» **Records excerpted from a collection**
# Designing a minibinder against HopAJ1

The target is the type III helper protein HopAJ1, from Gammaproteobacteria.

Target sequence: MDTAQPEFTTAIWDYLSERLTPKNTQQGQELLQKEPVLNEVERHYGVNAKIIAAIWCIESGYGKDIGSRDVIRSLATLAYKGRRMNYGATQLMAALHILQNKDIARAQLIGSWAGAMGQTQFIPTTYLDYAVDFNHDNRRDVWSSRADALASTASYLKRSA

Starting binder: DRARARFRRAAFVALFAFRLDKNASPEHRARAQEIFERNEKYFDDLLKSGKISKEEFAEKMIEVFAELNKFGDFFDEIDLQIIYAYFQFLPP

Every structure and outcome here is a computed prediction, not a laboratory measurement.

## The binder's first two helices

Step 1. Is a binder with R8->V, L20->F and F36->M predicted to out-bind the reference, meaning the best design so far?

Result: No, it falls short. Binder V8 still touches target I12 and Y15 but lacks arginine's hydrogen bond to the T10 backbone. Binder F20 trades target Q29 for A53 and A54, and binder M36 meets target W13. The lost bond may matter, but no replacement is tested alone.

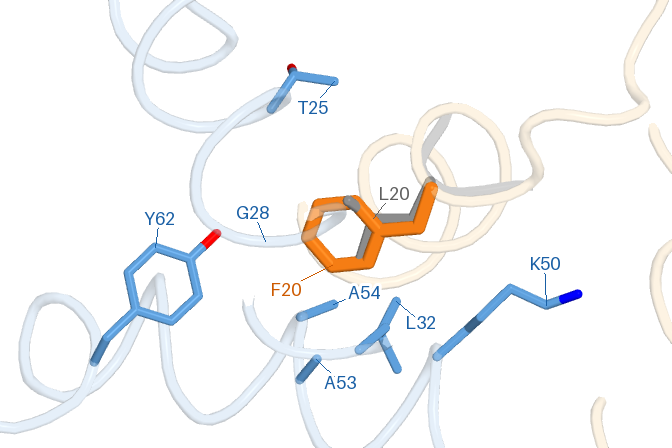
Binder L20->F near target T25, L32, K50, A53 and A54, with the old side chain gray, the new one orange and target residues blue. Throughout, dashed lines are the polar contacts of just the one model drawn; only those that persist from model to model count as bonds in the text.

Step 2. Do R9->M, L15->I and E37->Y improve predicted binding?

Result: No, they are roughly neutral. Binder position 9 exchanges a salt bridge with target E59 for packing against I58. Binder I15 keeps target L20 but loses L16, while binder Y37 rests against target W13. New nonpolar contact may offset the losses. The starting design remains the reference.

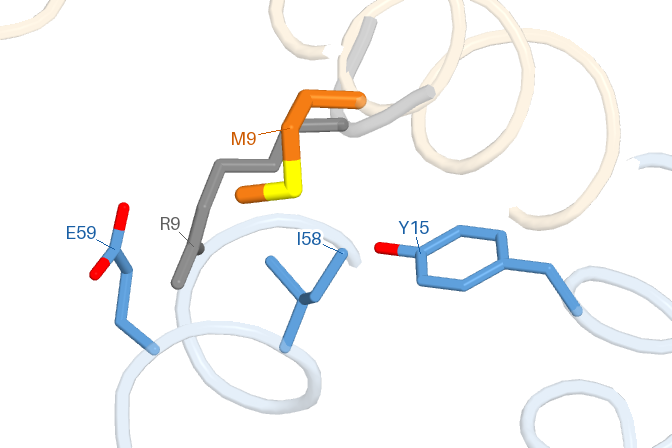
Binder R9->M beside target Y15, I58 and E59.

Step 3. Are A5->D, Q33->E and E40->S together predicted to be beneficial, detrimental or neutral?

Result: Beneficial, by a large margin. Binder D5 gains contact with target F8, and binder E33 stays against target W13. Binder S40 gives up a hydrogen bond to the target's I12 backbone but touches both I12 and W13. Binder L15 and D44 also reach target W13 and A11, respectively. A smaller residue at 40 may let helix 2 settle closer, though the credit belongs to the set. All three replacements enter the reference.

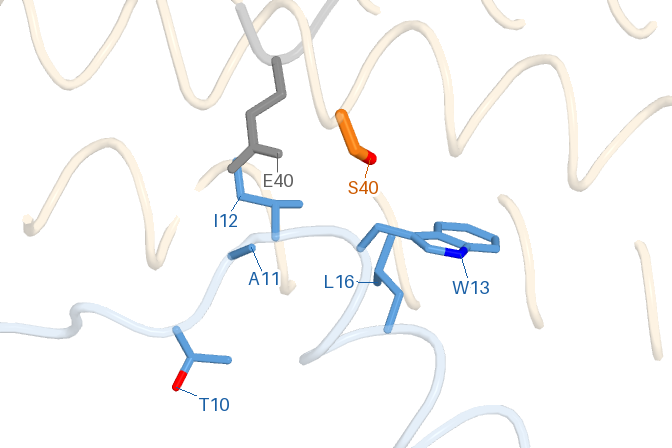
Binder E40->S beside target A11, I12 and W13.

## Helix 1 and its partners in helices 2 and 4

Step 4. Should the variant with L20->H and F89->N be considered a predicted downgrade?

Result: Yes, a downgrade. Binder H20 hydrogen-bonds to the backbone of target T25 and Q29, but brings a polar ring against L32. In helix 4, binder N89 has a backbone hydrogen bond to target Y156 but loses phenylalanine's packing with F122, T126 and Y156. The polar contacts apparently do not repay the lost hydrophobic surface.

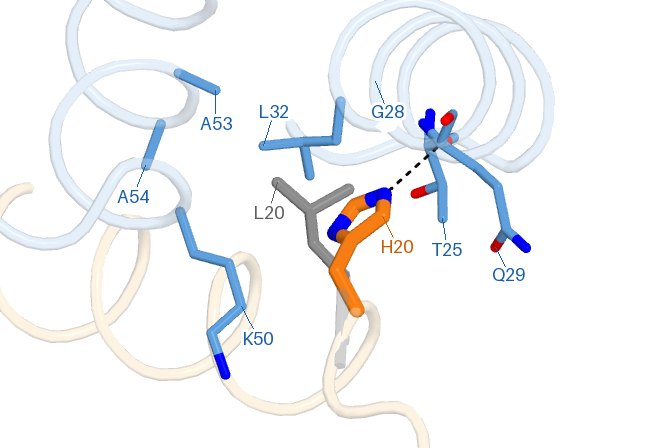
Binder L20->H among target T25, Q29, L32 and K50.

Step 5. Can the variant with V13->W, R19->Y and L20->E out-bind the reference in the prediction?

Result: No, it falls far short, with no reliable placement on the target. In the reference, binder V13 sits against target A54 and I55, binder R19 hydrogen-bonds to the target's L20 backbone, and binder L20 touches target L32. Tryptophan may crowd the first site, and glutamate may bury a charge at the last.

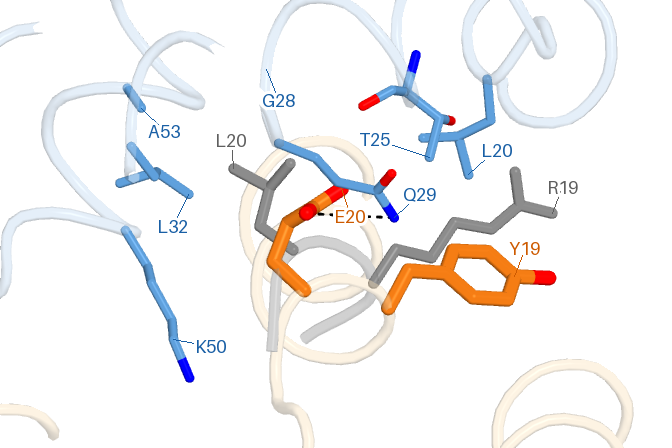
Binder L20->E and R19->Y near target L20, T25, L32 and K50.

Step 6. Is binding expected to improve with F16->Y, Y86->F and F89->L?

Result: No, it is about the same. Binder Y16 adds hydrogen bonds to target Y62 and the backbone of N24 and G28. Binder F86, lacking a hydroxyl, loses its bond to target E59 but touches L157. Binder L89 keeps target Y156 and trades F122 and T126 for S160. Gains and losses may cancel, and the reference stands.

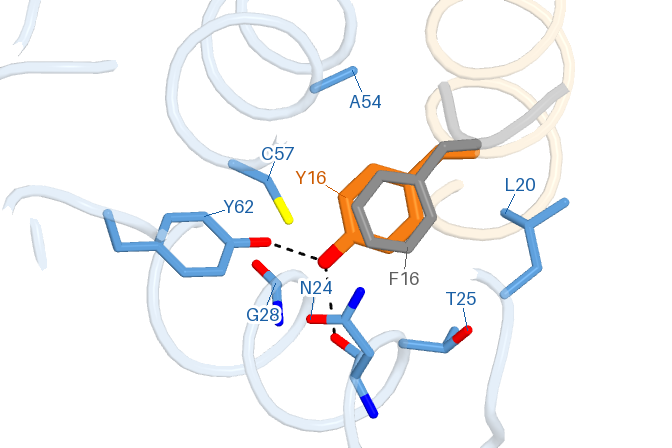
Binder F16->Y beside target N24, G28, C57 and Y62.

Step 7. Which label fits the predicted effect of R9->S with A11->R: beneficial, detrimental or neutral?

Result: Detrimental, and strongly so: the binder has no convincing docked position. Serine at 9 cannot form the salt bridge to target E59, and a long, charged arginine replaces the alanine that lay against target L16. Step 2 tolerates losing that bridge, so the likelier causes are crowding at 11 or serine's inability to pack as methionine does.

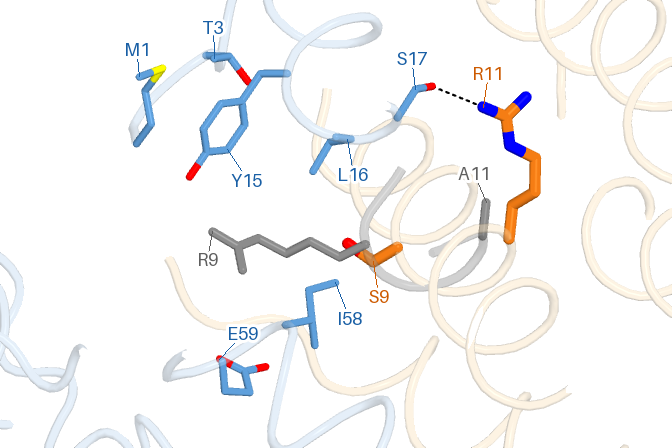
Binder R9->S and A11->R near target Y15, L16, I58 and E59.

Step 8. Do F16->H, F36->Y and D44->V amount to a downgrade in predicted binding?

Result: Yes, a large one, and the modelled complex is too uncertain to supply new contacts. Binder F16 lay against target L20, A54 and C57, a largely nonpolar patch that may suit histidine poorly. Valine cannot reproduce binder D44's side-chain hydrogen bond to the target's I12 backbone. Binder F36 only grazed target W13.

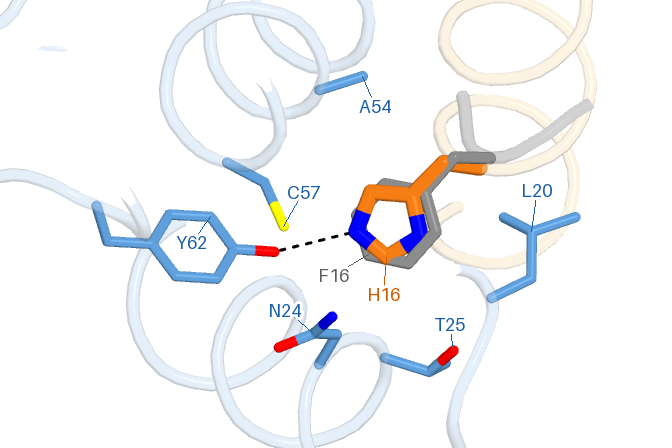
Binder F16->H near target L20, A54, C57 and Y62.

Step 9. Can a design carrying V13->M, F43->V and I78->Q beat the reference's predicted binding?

» **WORK TO BE COMPLETED**
Write out the lines above from the one with "Step 3. Are" through the one with "Binder E40->S beside target A11, I12 and W13.", ends included, exactly; no picture goes in.

» **COMPLETED EXERCISE**
Step 3. Are A5->D, Q33->E and E40->S together predicted to be beneficial, detrimental or neutral?

Result: Beneficial, by a large margin. Binder D5 gains contact with target F8, and binder E33 stays against target W13. Binder S40 gives up a hydrogen bond to the target's I12 backbone but touches both I12 and W13. Binder L15 and D44 also reach target W13 and A11, respectively. A smaller residue at 40 may let helix 2 settle closer, though the credit belongs to the set. All three replacements enter the reference.

Binder E40->S beside target A11, I12 and W13.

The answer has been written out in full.